Why do pinned apps sometimes go to the end of the taskbar, rather than going into the “pinned apps” section of the taskbar?

Raymond Chen

You may have noticed that the apps you’ve pinned to the taskbar are on the left, and the regular apps are on the right.¹ But sometimes, a pinned app goes to the right. Why is that?

There is no “pinned apps” section of the taskbar. The taskbar just has one area for apps, and some of the apps are pinned, and some of the apps are not pinned. Now, it so happens that over time, pinned apps tend to migrate to the left. But that’s an artifact of the behavior of the taskbar, not because there’s a “pinned apps” section.

Let’s see how things turn out the way they do.

First, observe that new apps go at the end.

Second, pinned apps stay on the taskbar even if the app isn’t running.

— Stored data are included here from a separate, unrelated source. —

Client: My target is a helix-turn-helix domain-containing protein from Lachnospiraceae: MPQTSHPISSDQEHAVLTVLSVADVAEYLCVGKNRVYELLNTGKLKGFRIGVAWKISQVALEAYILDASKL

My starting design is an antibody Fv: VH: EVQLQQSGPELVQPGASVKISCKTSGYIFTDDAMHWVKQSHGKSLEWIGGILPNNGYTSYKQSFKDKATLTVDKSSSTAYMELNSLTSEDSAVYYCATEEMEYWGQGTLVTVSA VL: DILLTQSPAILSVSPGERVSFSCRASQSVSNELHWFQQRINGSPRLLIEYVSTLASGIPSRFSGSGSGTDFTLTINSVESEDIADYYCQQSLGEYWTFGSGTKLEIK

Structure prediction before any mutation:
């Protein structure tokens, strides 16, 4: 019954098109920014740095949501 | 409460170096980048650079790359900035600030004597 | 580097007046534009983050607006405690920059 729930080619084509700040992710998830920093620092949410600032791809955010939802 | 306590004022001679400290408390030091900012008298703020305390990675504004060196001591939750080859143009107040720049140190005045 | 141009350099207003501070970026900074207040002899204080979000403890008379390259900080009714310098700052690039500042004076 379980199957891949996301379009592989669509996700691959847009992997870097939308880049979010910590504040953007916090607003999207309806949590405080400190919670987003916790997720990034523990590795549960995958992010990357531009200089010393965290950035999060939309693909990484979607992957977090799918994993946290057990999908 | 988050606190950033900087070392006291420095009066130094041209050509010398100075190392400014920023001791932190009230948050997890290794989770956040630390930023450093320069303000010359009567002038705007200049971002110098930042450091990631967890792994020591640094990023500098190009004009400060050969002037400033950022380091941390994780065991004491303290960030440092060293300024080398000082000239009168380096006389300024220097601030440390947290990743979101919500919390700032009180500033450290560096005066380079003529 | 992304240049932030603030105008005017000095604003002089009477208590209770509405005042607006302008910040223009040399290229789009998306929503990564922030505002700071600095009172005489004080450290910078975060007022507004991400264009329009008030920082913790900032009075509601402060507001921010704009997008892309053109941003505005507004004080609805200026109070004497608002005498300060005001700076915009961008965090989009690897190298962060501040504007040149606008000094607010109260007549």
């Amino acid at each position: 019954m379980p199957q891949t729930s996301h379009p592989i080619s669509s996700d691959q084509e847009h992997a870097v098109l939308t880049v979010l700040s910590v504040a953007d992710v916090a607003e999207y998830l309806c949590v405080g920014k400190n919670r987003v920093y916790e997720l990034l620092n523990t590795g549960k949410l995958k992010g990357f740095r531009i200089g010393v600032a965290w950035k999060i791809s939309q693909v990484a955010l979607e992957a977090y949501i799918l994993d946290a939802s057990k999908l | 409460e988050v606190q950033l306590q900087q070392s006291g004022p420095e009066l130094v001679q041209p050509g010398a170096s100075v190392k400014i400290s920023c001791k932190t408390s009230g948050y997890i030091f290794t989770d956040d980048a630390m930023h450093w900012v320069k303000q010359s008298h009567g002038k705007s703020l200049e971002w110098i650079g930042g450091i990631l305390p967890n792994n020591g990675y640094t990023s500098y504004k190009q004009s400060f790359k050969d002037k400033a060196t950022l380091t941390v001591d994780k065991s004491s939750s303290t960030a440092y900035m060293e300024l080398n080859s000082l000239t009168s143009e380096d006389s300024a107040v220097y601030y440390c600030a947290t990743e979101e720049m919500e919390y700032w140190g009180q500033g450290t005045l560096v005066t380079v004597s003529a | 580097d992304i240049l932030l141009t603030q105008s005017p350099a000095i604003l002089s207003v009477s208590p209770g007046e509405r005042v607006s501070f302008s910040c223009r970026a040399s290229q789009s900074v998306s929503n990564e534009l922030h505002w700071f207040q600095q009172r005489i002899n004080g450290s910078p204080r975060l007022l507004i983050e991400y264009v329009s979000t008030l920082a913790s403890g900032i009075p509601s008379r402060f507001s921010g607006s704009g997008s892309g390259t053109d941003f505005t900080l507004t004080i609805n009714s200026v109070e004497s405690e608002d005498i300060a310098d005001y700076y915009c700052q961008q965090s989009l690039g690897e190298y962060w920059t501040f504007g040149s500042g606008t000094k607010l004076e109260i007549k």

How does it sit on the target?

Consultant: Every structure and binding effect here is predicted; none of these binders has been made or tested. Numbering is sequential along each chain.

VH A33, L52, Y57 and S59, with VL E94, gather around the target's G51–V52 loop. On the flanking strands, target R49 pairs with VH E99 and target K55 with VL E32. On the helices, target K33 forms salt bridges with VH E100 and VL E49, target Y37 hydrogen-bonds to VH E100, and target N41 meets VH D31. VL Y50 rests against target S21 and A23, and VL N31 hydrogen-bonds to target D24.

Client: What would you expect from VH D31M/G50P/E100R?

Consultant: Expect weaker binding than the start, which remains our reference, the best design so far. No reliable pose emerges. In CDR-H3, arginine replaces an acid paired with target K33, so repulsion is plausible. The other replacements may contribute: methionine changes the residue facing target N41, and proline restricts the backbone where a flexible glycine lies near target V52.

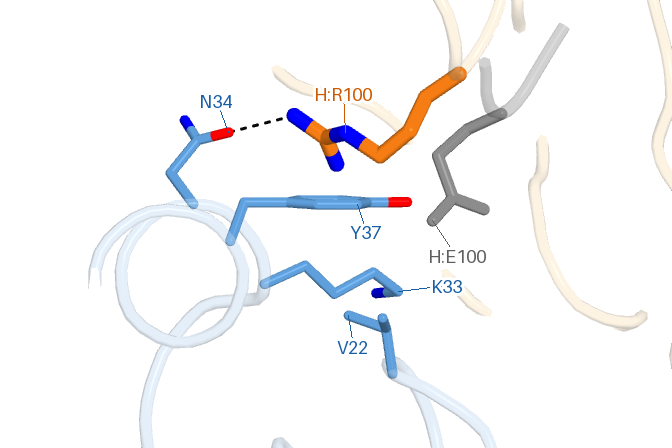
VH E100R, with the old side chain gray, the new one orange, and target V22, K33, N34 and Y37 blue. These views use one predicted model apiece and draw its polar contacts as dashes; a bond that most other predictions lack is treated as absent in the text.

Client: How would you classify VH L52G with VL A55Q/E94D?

These two rules together mean that pinned apps will tend to move toward the left: If there is a non-pinned app on the taskbar, it will get closed eventually, and then it loses its spot. When the app is relaunched, it goes back to the end.

Imagine an organization where some members have access to sabbatical leave and others do not. Furthermore, suppose that offices are assigned in seniority order. You end up with all the best offices going to people who have access to sabbatical leave, even though that was never actually written into the rules.

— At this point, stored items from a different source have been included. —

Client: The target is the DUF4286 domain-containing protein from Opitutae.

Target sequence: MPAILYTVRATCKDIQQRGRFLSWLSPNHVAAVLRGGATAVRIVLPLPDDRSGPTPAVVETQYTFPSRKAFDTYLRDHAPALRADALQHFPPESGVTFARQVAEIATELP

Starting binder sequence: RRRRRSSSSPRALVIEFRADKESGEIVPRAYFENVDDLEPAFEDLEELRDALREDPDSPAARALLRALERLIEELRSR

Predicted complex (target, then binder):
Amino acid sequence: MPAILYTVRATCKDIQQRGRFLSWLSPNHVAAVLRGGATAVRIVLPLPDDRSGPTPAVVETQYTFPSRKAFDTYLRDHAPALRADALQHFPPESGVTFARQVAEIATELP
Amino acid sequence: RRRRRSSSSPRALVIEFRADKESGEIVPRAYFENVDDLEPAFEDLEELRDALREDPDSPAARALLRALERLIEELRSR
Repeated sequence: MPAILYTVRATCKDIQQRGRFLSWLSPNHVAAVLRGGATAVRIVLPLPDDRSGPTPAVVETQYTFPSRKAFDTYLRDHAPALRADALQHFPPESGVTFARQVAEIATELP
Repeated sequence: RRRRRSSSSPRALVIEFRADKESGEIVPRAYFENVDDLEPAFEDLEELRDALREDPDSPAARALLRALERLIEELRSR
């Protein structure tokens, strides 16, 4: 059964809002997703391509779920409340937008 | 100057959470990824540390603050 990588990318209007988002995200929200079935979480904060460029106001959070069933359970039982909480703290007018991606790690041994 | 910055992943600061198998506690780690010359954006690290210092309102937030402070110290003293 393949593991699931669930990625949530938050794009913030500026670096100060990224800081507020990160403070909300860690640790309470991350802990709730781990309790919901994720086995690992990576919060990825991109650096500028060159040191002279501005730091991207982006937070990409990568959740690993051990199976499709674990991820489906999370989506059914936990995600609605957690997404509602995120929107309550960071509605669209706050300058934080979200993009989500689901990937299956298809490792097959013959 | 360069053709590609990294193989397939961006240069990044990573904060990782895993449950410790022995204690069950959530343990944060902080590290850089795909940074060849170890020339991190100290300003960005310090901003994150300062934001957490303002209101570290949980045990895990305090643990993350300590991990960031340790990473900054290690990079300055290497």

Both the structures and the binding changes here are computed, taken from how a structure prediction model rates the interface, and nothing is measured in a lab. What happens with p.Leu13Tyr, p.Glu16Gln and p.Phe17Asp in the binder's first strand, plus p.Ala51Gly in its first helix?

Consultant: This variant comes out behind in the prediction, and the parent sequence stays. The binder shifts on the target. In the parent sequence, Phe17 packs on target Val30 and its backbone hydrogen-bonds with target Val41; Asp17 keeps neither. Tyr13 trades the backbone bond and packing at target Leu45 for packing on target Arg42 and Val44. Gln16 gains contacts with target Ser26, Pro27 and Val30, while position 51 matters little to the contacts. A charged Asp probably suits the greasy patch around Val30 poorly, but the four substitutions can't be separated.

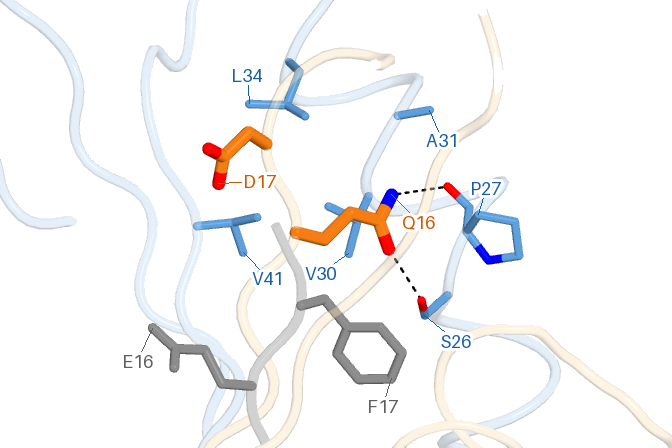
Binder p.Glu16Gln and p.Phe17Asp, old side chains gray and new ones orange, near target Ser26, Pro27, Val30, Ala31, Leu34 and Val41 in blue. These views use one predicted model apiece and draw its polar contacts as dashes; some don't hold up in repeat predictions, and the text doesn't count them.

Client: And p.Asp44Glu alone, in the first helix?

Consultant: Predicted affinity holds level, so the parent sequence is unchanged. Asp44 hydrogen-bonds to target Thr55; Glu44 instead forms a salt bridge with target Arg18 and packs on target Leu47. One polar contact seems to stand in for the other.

You get this phenomenon because people with sabbatical leave can take a leave without losing their seniority. Whereas people without access to sabbatical leave have no choice but to resign, and then rejoin the organization later, which puts them back at the bottom of the seniority list.

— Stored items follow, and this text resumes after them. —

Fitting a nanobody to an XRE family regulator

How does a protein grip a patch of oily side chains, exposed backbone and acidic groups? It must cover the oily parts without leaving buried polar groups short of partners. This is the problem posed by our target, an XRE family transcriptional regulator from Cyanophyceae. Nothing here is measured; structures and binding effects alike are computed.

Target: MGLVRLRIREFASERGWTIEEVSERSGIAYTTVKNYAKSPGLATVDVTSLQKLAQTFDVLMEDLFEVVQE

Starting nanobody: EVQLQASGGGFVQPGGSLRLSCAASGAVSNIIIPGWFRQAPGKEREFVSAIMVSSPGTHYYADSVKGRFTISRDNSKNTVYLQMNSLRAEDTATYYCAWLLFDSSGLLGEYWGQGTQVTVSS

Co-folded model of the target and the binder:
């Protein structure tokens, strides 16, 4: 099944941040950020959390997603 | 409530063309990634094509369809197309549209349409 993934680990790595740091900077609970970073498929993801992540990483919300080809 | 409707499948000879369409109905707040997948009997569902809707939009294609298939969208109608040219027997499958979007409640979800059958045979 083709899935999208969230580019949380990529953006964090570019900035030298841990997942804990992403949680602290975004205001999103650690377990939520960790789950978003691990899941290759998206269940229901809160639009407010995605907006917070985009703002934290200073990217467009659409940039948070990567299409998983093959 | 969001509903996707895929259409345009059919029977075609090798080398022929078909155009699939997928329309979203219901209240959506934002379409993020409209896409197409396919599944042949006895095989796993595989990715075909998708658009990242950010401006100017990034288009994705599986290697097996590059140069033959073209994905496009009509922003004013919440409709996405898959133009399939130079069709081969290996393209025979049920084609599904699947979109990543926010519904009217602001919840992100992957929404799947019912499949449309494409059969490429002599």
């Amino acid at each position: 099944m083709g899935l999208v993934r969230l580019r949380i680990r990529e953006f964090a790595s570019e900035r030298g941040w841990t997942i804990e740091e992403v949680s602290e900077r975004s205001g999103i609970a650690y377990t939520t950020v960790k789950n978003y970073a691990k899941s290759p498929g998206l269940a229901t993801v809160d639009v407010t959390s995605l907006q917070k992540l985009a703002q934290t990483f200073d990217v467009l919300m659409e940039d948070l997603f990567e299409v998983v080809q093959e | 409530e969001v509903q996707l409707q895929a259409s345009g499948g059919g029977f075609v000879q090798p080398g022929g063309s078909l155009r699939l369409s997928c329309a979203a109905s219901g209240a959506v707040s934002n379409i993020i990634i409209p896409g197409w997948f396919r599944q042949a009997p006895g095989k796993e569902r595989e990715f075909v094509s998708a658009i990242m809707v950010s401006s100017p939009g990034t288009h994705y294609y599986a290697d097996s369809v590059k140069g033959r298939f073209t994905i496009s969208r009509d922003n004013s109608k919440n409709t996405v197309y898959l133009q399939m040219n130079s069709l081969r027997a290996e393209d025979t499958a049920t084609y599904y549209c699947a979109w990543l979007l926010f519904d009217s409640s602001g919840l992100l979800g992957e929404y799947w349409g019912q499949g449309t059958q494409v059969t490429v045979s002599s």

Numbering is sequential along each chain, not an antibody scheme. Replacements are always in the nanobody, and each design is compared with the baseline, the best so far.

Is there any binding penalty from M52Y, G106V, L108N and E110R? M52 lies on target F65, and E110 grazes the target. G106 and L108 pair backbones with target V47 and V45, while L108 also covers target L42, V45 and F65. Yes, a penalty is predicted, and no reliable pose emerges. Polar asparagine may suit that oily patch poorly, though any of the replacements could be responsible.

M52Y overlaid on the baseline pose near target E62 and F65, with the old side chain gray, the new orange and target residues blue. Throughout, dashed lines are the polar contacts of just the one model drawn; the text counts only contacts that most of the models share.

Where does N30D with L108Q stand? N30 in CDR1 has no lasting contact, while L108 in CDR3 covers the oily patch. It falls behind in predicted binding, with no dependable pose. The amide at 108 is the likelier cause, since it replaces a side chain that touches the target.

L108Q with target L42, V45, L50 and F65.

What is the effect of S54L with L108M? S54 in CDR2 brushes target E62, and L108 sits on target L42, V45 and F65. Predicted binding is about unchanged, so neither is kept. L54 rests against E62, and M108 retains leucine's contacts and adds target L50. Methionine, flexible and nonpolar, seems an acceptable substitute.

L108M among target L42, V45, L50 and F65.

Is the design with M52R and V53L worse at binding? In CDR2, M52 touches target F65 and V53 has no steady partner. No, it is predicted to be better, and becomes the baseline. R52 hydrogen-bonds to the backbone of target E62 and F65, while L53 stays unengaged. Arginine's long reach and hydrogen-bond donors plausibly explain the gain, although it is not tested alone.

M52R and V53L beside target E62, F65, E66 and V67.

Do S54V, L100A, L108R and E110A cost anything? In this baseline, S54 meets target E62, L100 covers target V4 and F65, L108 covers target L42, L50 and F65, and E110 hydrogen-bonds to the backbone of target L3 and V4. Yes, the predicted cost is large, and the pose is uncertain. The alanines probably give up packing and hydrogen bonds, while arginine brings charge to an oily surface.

The “pinned apps” area is an analogous phenomenon: Since pinned apps never lose their place, whereas unpinned apps lose their place when they are closed, you end up with the pinned apps gravitating toward the left.

Once you realize that this is is an emergent behavior, you can easily come up with a way for a pinned app to end up to the right of an unpinned app: The app was originally not pinned, and then you pinned it. Pinning an app does not move it, so it remains where it is, which is near the end of the taskbar.

Of course, as you close unpinned apps that exist to the left of the newly-pinned app, the newly-pinned app will slide left one slot, and over time it will eventually find itself next to the other pinned apps.

But it’s not like there’s a special “pinned apps” section. It’s just that pinned apps tend to have the highest seniority because they never lose their place.

¹ At least, that’s how it is for left-to-right languages. For right-to-left languages, it’s the other way around. More precisely, “You may have noticed that all the apps you’ve pinned to the taskbar are on the side closer to the Start button, and all the regular apps are on the side closer to the notification icons and the clock.”